Mi sono sempre chiesto quali demoni notturni e meridiani possano agitarsi nella mente dei massimi responsabili di tale situazione drammatica: il terrore della perdita personale della potere e della libertà? La consapevolezza che i Siciliani hanno presentato storicamente soglie molto alte di tolleranza alla schiavitù morale e materiale? Il possesso di informazioni con cui ricattare ogni genere di nemico? Il poter fare affidamento su protezioni al vertice di piramidi inquietanti della vita nazionale e internazionale? L’avere creato una rete sotterranea di protezioni attraverso le risorse dilapidate proprio a tale scopo?
Forse non una, ma molte di queste ragioni mantengono ancora, abbastanza saldamente, sugli scranni più alti personaggi la cui sola immagine televisiva suscita repulsione e fa vergognare molti di noi di essere siciliani.
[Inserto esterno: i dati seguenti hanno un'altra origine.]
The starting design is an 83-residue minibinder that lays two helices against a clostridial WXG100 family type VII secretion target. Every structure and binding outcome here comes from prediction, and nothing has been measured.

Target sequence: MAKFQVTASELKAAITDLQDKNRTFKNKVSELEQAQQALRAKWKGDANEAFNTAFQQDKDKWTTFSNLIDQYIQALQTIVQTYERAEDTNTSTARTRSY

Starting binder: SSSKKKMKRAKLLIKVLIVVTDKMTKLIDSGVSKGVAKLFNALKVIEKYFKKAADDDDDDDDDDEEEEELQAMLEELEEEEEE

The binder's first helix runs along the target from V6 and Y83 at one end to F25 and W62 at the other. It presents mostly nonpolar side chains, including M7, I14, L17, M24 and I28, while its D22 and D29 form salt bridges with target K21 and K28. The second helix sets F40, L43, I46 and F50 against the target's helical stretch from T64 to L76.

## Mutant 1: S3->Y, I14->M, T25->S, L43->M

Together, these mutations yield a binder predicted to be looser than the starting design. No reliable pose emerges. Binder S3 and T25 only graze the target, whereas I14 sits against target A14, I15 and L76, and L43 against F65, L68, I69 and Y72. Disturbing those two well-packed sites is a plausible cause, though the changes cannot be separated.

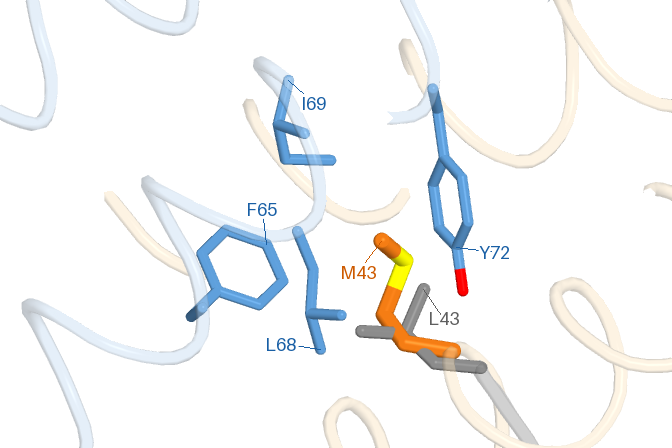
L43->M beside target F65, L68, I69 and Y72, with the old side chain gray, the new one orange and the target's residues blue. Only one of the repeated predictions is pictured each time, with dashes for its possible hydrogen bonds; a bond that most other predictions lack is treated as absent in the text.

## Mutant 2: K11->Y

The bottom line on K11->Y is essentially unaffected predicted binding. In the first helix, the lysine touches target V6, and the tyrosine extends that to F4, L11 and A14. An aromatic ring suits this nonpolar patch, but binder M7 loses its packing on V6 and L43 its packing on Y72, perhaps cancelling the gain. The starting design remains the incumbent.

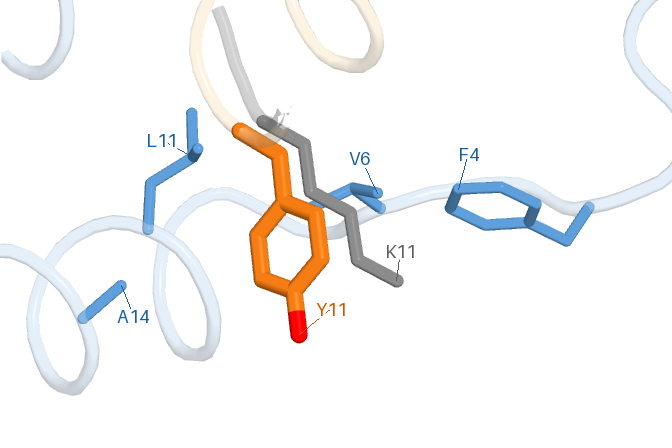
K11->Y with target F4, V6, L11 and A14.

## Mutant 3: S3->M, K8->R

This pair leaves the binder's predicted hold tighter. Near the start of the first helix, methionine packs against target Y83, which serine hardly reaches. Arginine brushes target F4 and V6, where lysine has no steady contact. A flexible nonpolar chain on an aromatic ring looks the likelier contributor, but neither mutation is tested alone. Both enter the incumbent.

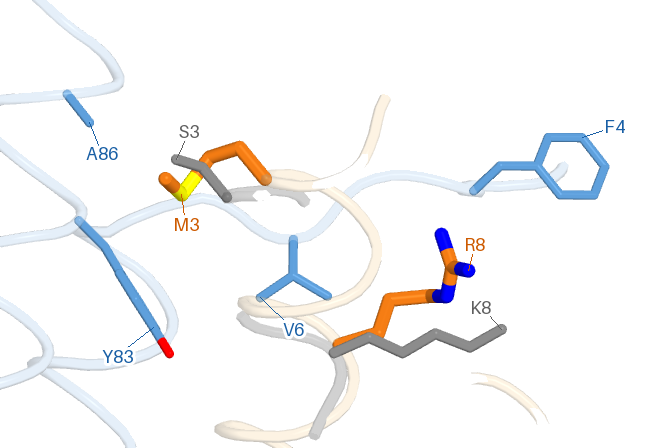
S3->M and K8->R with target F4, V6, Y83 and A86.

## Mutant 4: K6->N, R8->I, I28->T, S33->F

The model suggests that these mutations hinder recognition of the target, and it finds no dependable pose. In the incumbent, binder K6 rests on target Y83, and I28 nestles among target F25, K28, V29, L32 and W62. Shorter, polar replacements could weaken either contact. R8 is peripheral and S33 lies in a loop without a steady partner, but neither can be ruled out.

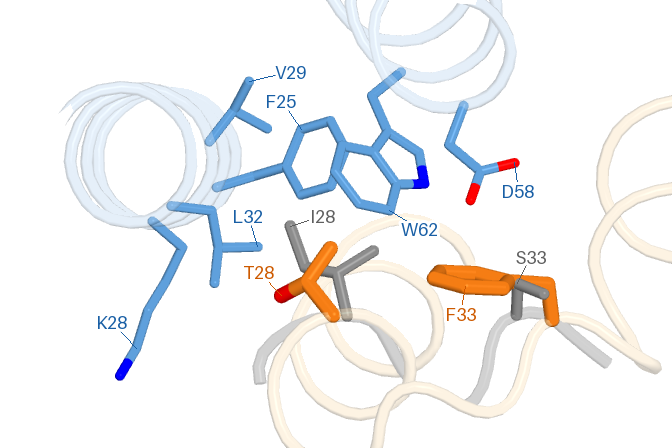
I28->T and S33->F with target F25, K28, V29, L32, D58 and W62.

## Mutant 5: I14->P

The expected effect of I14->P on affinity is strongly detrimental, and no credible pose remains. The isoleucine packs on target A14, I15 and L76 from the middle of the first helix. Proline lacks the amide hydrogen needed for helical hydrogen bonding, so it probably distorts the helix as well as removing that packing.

Essi si permettono ancora una volta di designare candidati Sindaco delle maggiori città dell’Isola, di dare il proprio appoggio a parvenù della politica che sembrano usciti dalla pagine patinate di Class e di assumere, impunemente, la responsabilità di mantenere la Sicilia in uno stato di subalternità economica, civile e culturale, come mai sperimentato nella sua storia millenaria.
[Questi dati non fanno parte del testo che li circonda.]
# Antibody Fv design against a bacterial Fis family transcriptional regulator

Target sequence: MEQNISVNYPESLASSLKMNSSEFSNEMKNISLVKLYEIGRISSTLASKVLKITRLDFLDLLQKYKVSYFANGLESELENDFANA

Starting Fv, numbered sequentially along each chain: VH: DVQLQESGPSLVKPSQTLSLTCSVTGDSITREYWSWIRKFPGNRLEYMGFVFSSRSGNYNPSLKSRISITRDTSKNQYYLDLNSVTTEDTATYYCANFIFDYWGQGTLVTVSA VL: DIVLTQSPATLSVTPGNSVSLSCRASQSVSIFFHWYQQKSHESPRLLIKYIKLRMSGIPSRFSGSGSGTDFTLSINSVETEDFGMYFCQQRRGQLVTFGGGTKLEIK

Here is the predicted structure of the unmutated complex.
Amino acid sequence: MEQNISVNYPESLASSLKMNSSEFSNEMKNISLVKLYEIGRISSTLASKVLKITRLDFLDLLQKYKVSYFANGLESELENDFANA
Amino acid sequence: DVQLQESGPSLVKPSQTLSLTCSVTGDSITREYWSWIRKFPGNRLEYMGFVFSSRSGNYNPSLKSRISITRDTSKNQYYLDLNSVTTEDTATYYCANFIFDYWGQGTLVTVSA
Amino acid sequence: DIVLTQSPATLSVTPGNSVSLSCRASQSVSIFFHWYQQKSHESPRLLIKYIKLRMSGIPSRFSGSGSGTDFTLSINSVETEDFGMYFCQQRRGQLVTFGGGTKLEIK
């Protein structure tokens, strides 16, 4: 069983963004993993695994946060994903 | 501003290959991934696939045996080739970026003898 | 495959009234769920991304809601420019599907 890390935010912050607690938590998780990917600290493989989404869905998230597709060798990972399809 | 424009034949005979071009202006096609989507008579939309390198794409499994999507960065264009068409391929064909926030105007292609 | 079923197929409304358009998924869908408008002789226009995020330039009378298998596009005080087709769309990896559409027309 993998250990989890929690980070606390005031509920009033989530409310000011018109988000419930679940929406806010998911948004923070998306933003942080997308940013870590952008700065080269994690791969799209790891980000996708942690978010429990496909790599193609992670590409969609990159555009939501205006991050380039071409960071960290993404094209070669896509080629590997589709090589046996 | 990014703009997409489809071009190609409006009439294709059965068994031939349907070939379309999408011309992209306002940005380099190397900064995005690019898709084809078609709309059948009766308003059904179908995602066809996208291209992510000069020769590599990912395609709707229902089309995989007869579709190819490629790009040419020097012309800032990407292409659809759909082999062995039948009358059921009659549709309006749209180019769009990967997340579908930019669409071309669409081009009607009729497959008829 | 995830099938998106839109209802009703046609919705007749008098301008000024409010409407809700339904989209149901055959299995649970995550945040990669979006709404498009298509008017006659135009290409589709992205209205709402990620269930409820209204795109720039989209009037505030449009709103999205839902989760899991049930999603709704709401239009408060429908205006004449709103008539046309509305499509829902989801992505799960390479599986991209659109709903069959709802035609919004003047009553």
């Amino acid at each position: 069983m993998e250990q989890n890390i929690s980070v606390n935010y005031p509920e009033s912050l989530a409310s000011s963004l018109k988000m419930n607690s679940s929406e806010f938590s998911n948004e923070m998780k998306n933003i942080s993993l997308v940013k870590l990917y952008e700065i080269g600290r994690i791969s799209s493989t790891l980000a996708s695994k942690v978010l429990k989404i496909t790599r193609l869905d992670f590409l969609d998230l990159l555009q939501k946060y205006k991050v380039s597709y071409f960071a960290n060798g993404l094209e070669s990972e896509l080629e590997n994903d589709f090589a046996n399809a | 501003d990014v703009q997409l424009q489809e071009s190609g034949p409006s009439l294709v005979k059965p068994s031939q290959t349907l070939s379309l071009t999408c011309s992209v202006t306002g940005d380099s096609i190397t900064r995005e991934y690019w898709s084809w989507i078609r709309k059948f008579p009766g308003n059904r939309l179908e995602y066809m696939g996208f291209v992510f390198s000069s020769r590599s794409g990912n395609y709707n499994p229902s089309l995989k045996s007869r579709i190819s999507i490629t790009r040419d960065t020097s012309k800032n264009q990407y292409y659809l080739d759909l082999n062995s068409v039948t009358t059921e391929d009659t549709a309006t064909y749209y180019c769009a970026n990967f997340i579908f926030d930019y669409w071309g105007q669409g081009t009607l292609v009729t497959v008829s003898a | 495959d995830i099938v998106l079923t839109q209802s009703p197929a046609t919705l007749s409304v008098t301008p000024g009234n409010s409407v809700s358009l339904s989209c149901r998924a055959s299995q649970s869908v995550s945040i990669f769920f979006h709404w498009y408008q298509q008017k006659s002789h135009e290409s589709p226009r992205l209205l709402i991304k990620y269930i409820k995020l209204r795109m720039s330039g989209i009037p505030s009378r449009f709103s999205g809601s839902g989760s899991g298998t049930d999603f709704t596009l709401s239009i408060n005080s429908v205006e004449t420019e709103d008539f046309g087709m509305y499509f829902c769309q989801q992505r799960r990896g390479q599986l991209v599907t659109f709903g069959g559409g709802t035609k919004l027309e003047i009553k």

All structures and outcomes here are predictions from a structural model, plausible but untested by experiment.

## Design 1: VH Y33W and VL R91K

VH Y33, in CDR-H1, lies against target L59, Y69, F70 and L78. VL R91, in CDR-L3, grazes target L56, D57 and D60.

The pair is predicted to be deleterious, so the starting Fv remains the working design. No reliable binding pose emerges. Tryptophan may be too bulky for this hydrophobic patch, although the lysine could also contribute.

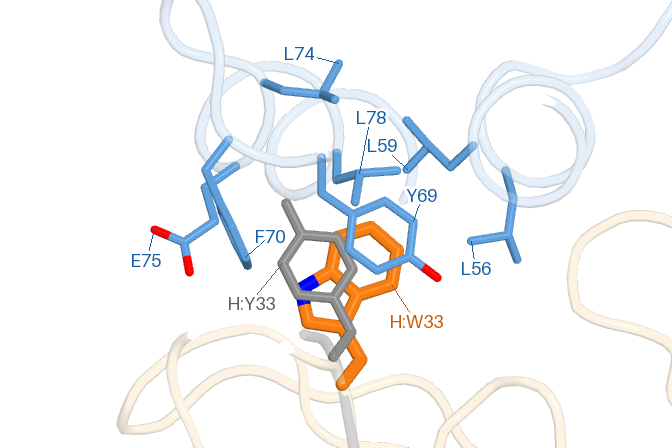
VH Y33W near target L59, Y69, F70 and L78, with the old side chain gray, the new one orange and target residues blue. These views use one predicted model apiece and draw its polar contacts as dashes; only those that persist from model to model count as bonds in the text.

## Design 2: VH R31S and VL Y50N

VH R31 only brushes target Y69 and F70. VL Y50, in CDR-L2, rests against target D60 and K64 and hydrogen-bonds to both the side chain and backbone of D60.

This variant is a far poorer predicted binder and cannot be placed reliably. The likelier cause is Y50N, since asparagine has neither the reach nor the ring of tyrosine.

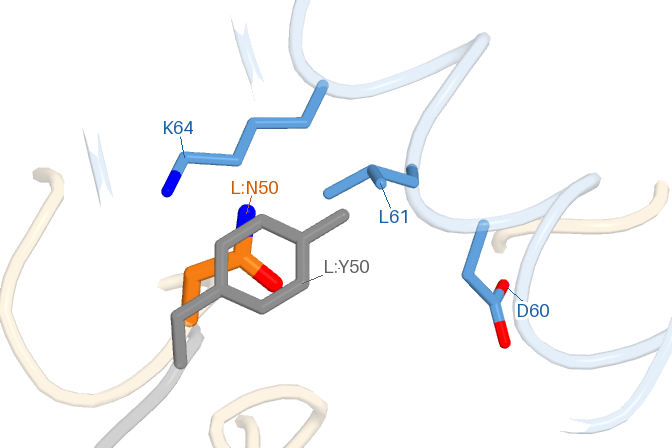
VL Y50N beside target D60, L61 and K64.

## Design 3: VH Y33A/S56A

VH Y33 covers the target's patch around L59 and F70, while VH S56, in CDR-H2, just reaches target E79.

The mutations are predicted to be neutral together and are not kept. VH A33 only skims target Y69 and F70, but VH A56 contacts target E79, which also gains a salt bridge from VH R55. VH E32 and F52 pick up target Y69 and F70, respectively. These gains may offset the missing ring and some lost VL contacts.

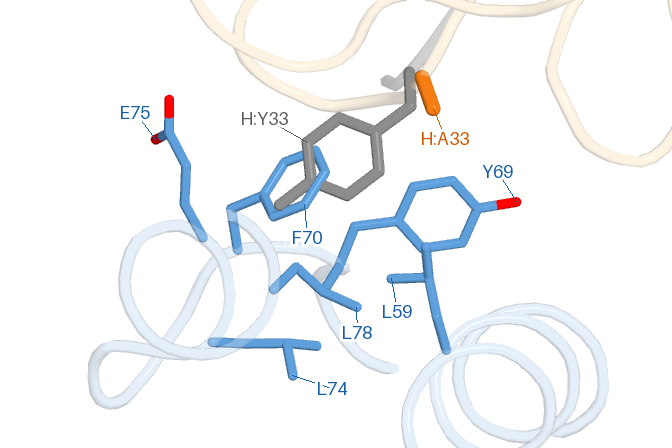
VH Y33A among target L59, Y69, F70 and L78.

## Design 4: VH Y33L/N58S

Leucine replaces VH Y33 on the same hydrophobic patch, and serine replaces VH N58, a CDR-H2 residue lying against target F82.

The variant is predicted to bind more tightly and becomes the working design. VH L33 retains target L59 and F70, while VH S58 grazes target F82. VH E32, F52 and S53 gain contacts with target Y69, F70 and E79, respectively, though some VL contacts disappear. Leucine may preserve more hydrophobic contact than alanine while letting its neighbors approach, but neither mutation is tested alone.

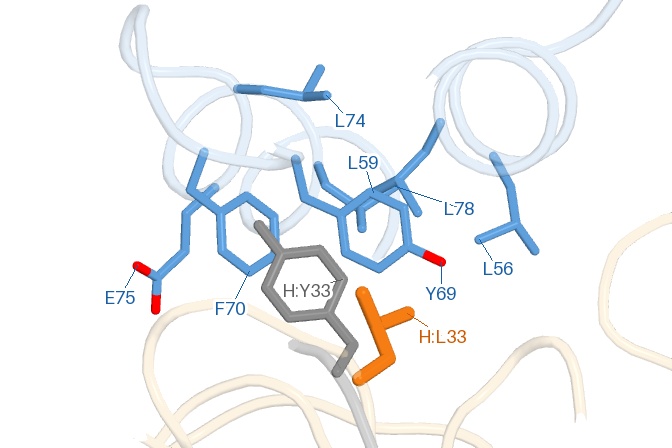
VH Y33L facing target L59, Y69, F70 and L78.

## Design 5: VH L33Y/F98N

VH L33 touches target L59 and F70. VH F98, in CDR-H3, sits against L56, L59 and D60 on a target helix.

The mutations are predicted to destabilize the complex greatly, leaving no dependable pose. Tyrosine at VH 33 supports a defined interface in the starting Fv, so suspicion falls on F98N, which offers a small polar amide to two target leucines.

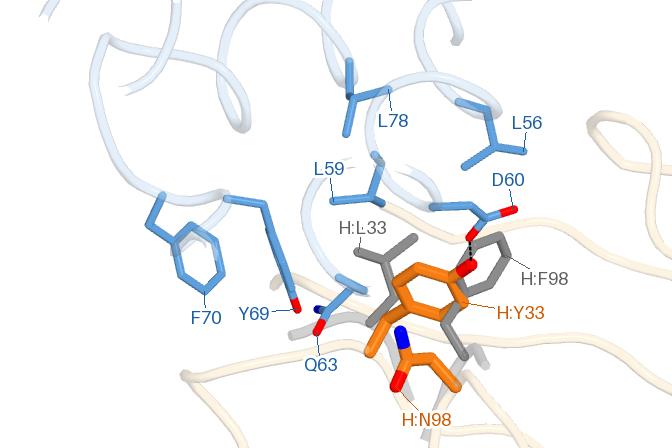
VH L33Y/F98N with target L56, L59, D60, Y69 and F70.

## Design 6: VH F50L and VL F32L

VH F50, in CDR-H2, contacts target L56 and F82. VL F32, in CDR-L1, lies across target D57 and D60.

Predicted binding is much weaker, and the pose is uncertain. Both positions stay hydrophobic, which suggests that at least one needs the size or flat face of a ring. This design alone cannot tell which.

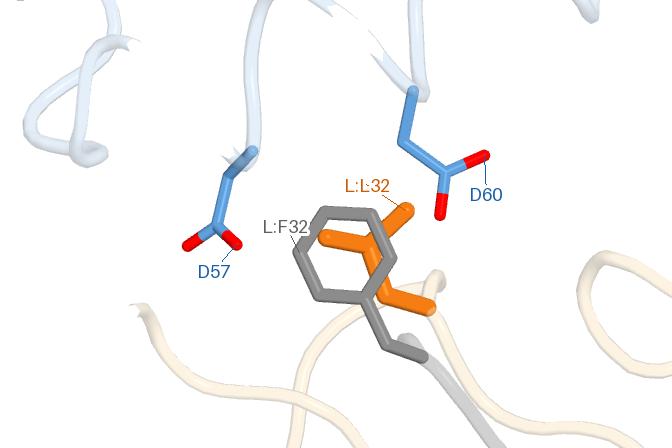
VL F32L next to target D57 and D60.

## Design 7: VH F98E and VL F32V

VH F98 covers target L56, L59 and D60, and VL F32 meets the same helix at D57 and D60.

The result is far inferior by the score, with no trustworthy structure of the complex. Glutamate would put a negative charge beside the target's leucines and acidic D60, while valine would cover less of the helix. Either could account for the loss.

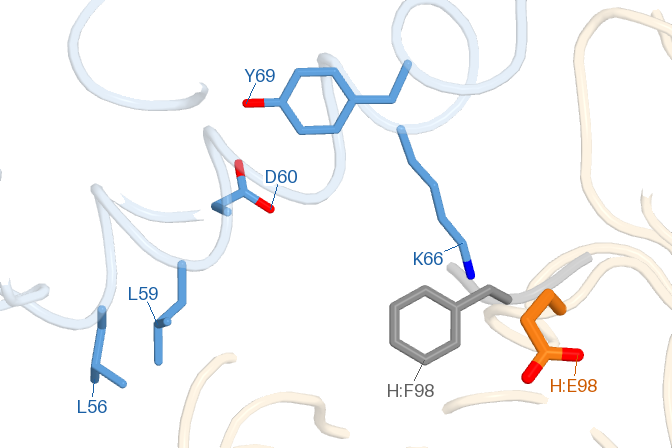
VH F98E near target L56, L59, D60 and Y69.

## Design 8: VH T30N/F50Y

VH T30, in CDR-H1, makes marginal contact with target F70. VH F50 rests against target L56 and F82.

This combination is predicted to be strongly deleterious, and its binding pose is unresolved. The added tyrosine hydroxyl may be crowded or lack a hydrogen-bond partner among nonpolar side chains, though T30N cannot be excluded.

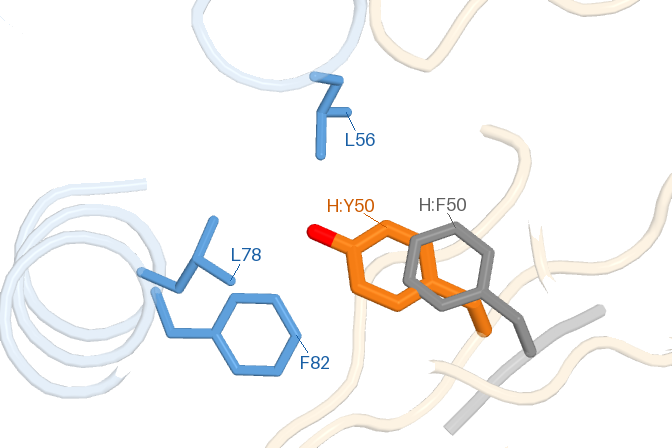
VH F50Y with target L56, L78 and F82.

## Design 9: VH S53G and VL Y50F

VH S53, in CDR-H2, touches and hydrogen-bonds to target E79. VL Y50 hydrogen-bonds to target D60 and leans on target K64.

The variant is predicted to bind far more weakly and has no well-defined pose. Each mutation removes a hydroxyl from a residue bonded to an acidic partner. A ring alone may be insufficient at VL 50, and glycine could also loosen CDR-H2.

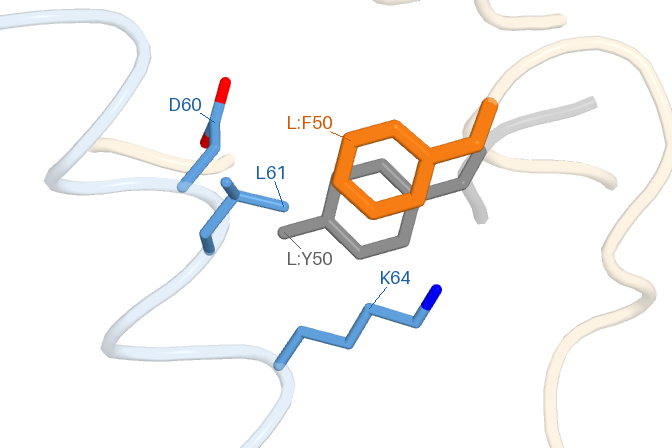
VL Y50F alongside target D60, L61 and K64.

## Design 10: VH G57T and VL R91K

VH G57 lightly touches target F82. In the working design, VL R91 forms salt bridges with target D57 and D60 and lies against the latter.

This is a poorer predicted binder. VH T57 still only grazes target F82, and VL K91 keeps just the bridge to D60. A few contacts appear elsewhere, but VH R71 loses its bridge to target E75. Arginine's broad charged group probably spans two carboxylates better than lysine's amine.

Non è lecito nell’esercizio di alcuna professione e tanto più nella vita politica, che è per definizione dialettica, sollecitare sentimenti di odio verso il concorrente o l’avversario e da ciò il Paese si sta a poco a poco emendando. Resta tuttavia legittimo un risentimento personale e politico, profondo e senza appello, verso personaggi che saranno ricordati in eterno per il male che hanno fatto e continuano a fare ad una terra di cui non sono degni e che prima o poi ne ricoprirà le ceneri. Spiace soltanto che, come nell’antico e saggio Egitto, non sia consentito cancellarne i nomi da atti e monumenti, come se non fossero mai esistiti, quasi ad esorcizzarne in ogni modo la memoria. O forse è meglio così perché il loro cattivo esempio possa fare da monito alle nuove generazioni, se verranno e, se mai saranno, finalmente, tali.